What needs to be done: Give the number of lines in these entries that contain the string "among", with no further comment.

Given data:
•••••

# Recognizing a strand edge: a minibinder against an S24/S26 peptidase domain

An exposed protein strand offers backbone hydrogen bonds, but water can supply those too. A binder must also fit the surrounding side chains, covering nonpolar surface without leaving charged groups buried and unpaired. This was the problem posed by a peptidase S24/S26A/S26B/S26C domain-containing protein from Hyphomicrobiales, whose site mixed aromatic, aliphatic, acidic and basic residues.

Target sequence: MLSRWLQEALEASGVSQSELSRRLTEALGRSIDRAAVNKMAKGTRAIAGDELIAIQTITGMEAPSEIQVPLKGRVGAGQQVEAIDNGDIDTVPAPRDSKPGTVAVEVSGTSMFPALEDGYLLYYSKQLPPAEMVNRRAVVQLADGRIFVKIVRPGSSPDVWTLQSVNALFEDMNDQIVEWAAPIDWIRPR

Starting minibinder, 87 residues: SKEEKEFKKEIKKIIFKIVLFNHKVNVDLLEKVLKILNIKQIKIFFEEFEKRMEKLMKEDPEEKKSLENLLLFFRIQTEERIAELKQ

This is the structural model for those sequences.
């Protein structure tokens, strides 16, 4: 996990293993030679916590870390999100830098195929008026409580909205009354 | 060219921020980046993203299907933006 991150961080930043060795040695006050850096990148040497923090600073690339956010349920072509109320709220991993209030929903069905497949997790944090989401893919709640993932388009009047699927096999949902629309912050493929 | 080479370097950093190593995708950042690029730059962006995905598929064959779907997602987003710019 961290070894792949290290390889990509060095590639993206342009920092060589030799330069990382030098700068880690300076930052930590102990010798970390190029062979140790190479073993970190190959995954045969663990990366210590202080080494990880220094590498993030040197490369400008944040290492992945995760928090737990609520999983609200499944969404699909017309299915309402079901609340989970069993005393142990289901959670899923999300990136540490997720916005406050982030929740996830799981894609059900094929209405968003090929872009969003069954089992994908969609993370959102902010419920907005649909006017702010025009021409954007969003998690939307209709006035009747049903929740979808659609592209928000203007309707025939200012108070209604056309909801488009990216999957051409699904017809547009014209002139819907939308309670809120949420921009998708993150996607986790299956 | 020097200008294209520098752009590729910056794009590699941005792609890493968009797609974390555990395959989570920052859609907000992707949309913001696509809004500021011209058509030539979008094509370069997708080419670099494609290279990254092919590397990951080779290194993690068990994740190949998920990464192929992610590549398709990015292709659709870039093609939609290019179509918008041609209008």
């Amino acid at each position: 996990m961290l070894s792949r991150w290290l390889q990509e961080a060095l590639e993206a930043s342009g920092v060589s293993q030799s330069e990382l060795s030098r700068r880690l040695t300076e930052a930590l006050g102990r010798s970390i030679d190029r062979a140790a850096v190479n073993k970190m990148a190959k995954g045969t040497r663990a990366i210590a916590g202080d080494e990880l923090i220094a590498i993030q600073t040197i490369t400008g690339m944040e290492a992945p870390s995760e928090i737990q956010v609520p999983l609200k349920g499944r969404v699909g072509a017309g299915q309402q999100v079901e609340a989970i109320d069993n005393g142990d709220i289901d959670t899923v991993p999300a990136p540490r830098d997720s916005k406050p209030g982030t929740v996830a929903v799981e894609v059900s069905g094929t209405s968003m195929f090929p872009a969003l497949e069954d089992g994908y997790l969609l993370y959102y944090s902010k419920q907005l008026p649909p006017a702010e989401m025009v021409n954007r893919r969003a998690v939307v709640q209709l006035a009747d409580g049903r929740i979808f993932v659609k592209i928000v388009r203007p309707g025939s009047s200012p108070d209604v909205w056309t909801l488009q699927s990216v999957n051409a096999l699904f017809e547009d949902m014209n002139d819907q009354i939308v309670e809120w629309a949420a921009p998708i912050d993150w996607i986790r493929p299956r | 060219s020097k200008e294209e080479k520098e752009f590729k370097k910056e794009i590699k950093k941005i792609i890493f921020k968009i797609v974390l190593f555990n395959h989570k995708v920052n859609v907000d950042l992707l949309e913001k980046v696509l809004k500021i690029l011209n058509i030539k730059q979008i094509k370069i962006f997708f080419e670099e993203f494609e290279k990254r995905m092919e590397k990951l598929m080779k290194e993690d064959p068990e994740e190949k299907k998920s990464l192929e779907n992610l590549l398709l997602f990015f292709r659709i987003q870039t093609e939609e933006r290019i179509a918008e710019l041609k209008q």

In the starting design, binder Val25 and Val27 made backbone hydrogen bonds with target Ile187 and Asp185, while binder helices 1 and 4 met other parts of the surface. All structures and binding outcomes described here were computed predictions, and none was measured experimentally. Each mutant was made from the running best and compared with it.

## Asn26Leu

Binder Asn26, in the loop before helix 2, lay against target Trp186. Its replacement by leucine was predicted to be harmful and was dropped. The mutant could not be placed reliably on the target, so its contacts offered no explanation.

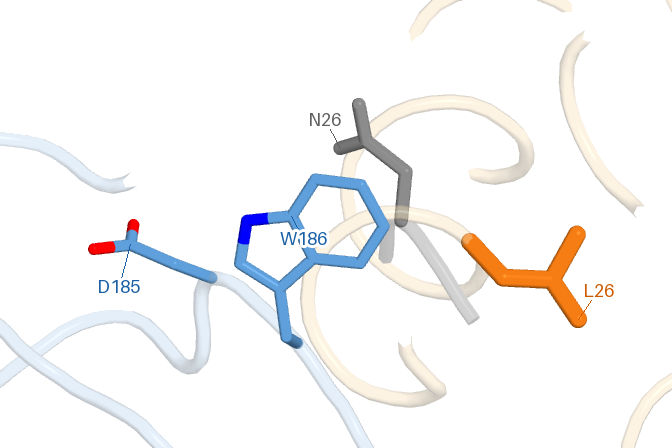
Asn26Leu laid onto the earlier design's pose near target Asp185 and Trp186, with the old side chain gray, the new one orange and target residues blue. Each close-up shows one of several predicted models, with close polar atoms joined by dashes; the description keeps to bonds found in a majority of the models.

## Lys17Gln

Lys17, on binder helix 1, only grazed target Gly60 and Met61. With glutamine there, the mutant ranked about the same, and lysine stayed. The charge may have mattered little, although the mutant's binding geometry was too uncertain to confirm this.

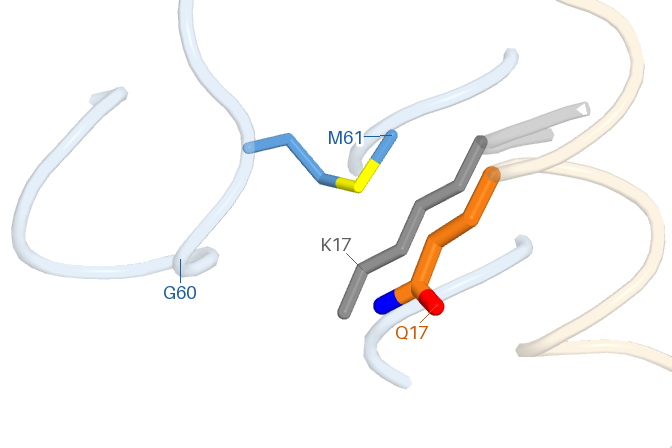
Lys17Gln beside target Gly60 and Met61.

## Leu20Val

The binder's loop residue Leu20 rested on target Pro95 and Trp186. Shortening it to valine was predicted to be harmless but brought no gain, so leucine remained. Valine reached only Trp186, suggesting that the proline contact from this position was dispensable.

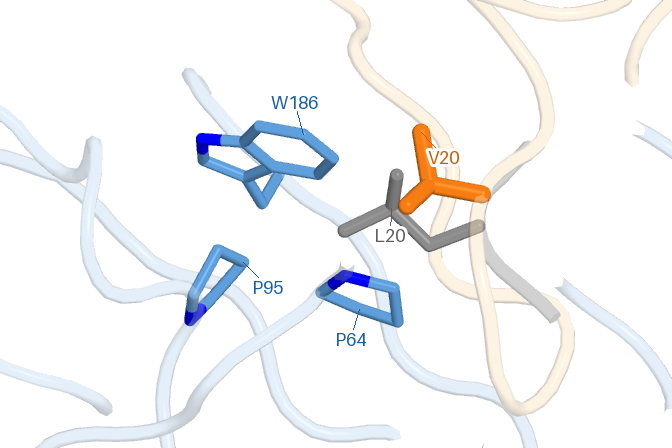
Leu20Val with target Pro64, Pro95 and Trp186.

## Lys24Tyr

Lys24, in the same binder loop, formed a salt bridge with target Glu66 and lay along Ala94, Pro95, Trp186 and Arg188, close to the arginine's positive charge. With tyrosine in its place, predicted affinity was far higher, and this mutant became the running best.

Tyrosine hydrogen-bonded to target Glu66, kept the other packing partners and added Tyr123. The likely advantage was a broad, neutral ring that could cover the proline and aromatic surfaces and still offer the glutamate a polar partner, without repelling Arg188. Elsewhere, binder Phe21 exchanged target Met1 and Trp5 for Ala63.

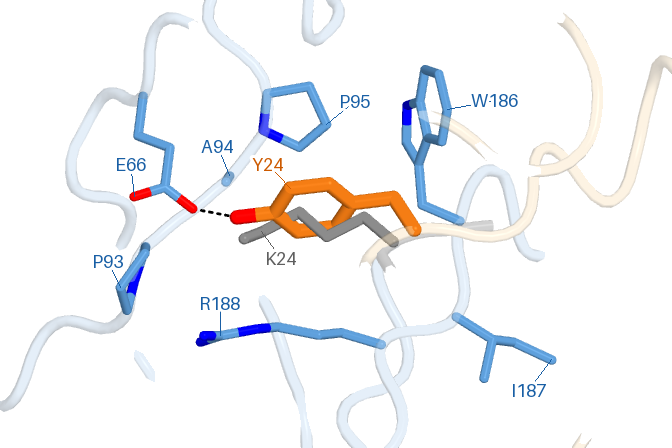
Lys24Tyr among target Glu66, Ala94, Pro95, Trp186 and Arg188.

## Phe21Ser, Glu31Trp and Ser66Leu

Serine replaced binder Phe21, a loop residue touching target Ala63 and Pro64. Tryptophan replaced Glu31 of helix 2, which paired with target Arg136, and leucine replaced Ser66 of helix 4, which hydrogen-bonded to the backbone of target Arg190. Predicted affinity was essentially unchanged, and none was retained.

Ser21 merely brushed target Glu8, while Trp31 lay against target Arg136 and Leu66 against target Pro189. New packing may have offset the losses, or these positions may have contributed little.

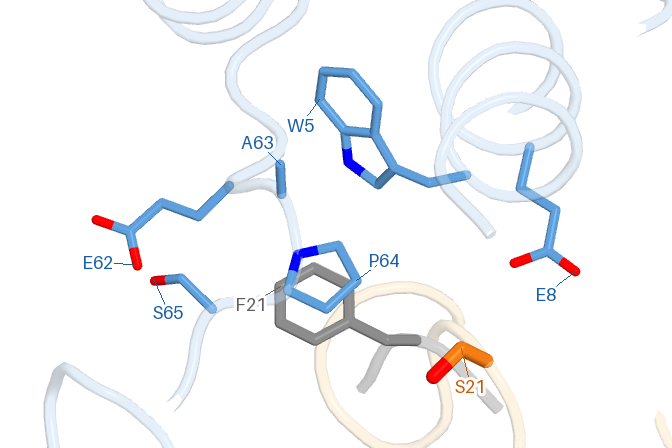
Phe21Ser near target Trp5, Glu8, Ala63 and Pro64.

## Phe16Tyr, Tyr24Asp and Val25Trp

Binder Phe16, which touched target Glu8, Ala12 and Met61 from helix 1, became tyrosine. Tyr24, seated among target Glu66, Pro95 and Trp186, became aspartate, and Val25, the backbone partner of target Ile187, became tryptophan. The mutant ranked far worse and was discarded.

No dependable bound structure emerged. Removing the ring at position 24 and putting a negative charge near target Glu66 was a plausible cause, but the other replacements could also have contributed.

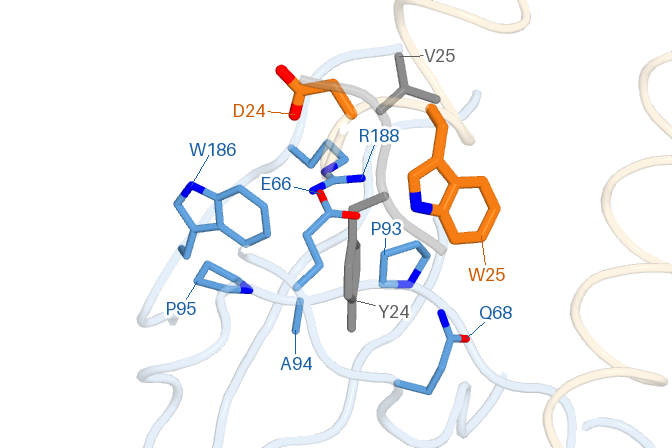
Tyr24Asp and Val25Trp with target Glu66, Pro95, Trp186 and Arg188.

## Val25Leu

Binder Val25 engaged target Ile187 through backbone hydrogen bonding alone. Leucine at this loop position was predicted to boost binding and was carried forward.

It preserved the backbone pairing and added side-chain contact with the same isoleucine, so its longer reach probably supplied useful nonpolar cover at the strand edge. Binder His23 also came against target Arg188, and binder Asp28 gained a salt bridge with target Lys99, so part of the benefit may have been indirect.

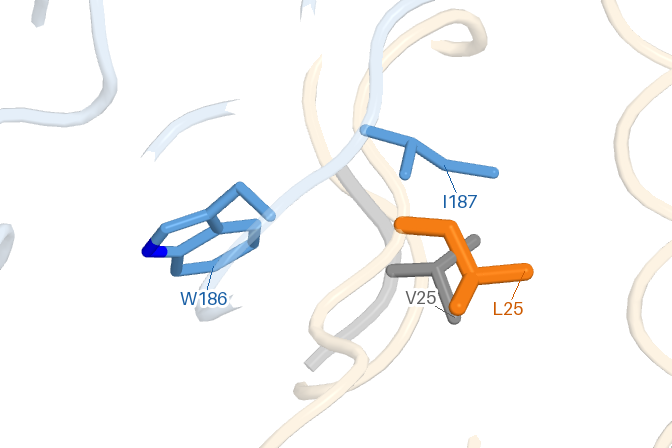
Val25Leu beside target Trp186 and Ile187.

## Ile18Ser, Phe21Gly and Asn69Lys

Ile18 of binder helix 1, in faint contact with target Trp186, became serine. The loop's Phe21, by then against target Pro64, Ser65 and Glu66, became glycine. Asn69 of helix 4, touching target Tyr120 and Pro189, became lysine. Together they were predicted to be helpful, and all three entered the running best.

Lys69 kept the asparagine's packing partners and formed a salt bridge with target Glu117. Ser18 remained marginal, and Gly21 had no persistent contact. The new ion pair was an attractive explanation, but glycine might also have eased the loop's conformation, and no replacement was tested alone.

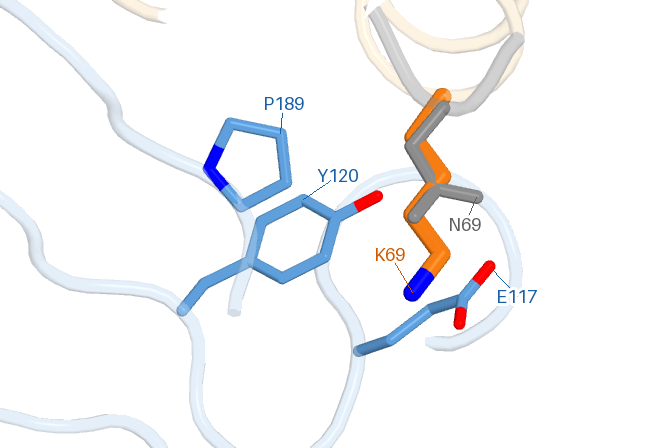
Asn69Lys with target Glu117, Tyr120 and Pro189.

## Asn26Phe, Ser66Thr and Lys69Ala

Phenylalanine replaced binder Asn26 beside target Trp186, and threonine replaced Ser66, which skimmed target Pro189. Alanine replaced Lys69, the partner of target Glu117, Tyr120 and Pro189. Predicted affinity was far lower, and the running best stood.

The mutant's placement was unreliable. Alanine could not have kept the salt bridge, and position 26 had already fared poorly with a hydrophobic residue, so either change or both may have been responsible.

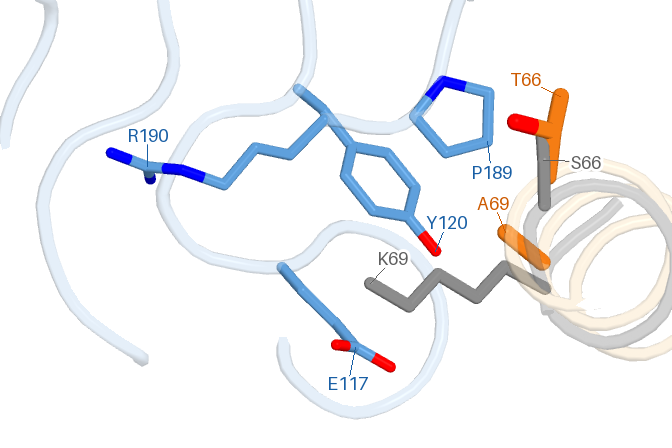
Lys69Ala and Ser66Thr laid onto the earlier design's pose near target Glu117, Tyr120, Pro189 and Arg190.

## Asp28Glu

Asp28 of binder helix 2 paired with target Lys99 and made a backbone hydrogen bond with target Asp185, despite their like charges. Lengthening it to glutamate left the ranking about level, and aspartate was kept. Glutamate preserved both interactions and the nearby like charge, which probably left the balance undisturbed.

•••••

Answer to this problem: 2